Несколько раз Чарлз приводил к нему семейного врача Латимеров доктора Дэйва Харпера, и Грейс всегда ждала их мнения, как приговора.
— Боюсь, что мы бессильны, — признался ей Чарлз. — Хотя его состояние не становится хуже. Последний раз мы были здесь три недели назад, и за это время Бер нисколько не изменился.
— Он пренебрегает своими обязанностями мужчины, мужа и отца, — с горечью сказала Грейс.
— Это всего лишь красивые слова, Грейс. Ругать его бесполезно, это ничего не изменит. Дорогая моя, ты такая мужественная и стойкая! Ни у кого язык не повернется упрекнуть тебя, даже если ты и поворчишь на Бера.

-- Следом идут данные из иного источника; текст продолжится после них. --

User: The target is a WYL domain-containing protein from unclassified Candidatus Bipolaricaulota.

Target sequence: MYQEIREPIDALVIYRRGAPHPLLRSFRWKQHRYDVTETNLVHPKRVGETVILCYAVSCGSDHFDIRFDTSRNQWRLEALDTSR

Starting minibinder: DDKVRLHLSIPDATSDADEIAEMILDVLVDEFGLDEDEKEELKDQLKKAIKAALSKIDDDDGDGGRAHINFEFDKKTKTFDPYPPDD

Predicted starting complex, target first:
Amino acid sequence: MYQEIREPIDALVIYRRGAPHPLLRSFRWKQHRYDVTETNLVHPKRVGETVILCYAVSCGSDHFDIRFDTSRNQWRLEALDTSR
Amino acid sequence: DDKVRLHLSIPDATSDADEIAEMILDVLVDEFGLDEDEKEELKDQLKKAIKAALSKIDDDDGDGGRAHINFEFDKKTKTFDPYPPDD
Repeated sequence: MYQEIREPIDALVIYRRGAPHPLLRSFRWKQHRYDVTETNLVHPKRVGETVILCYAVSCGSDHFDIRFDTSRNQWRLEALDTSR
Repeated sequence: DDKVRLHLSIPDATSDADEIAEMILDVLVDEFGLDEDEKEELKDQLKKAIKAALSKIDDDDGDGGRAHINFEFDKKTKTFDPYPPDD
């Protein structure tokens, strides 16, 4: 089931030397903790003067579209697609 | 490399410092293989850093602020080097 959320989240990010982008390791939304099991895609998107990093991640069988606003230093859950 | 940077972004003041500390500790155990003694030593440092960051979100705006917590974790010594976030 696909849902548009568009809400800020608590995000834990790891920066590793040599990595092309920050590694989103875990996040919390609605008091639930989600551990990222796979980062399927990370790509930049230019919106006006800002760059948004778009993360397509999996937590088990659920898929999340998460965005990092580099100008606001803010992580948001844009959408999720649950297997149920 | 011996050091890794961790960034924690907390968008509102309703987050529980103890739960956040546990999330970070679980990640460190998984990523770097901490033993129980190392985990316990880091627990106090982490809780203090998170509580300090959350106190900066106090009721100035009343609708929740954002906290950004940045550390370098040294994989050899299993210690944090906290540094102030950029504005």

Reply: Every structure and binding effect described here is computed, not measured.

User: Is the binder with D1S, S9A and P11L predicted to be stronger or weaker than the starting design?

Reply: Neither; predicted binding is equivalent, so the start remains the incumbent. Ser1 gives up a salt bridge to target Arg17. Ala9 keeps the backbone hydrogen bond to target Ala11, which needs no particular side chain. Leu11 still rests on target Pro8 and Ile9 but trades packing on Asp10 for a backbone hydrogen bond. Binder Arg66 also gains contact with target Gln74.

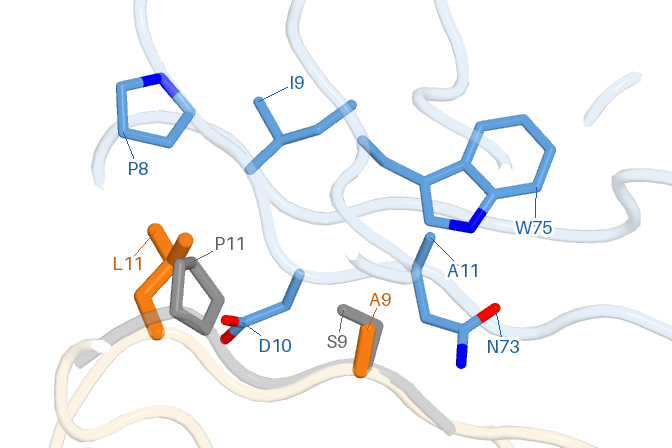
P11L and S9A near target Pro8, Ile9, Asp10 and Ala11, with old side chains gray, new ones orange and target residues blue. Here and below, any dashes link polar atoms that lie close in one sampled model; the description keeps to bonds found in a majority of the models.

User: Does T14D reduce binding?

Чарлз потрепал ее по плечу:
— Выше голову, Грейс!
— Мы едим рыбный паштет и домашний джем, но во многих семьях вообще голодают, так что спасибо тебе за помощь, Чарли, — сказала Грейс, не терпевшая покровительственного тона, но не рискующая показывать это сейчас. — Я знаю, будь твоя воля, мы бы ели ветчину и бифштексы, но я их от тебя не приму. Я благодарна, что ты оплачиваешь счета от Башира Мабуда, но если бы у Бера не помутилось в голове, он был бы против. Мы не пиявки.